──────── Given data ────────

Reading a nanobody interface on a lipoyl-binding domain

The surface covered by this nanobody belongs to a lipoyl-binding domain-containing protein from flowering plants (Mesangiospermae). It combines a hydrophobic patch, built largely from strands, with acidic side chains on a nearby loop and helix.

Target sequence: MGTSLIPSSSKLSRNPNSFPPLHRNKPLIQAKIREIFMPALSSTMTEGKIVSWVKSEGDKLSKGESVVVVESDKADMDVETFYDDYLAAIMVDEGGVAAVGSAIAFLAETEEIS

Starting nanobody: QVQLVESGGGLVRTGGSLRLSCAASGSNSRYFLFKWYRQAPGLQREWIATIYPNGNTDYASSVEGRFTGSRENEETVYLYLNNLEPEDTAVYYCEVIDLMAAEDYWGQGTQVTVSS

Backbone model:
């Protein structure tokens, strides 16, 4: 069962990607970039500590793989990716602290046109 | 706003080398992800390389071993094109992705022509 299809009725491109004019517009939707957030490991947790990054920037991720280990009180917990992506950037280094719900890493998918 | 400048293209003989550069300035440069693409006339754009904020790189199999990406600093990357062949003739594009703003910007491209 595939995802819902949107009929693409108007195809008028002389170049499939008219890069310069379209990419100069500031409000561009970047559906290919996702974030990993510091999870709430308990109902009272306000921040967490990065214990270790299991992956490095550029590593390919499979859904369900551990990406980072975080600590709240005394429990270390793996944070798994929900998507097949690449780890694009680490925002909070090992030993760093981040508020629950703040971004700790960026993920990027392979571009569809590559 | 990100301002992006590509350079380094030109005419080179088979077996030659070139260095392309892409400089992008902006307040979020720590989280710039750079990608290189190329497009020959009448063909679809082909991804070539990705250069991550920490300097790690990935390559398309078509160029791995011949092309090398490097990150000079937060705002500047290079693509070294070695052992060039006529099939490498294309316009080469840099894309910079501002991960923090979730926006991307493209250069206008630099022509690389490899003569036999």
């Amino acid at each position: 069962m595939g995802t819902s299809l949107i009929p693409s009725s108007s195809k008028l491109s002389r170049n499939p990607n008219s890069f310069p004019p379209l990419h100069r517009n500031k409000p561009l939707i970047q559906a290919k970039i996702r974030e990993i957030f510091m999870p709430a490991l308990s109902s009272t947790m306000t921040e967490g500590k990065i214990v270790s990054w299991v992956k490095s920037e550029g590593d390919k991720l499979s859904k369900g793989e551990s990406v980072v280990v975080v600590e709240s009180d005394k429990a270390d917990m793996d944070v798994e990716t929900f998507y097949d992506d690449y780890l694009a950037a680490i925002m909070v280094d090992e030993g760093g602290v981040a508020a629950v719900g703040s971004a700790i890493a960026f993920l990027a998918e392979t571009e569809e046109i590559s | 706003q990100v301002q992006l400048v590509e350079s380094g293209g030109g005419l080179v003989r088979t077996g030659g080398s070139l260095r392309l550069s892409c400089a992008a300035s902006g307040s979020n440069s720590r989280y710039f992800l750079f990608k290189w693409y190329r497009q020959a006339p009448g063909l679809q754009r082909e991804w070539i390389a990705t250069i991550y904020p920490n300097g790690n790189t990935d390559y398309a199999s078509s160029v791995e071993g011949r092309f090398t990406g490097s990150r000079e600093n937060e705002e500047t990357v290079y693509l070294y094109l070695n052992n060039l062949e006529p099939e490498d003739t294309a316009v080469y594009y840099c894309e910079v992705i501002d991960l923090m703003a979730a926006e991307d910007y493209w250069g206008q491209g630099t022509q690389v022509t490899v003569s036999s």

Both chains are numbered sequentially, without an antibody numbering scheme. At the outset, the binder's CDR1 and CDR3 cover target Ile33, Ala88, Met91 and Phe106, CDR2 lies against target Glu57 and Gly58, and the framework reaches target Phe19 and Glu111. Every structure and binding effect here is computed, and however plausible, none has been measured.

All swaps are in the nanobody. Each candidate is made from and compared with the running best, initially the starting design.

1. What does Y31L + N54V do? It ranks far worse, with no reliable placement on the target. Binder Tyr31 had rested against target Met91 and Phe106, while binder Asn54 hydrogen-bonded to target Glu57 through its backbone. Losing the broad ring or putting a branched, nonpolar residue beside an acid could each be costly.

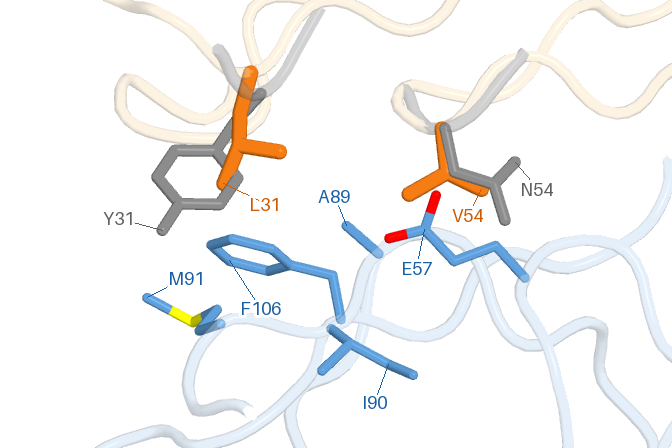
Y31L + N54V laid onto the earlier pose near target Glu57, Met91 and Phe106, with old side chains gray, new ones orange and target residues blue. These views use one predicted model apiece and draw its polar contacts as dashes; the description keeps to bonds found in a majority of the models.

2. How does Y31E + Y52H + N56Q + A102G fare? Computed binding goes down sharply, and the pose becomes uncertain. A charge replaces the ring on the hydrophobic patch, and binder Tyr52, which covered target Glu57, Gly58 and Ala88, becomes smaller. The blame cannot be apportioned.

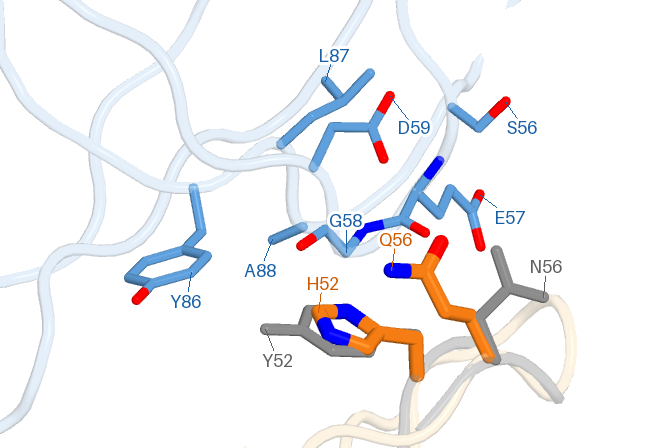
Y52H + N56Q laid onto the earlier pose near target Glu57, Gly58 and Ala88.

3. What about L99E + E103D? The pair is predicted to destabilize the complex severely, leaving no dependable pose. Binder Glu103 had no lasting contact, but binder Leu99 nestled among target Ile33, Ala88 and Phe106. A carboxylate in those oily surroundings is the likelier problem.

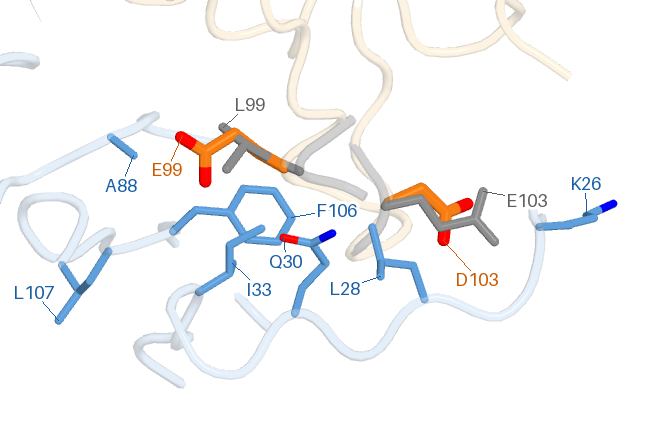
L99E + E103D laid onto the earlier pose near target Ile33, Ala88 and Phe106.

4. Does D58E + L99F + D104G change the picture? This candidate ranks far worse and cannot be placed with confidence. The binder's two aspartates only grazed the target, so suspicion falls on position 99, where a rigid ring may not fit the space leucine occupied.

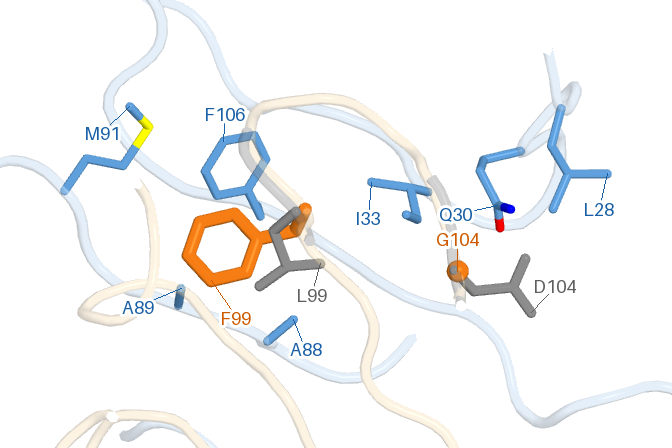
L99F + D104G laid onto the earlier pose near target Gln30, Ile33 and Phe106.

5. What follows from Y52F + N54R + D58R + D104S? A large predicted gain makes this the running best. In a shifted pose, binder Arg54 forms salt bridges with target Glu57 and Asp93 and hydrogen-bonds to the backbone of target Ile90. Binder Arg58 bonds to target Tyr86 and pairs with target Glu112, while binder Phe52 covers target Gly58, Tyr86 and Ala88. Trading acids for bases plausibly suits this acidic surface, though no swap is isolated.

────────

What to produce
Print, exactly, each line above from the one with "2. How does" to the one with "Y52H + N56Q laid", end lines included. Leave pictures out of it.

Output for this exercise
2. How does Y31E + Y52H + N56Q + A102G fare? Computed binding goes down sharply, and the pose becomes uncertain. A charge replaces the ring on the hydrophobic patch, and binder Tyr52, which covered target Glu57, Gly58 and Ala88, becomes smaller. The blame cannot be apportioned.

Y52H + N56Q laid onto the earlier pose near target Glu57, Gly58 and Ala88.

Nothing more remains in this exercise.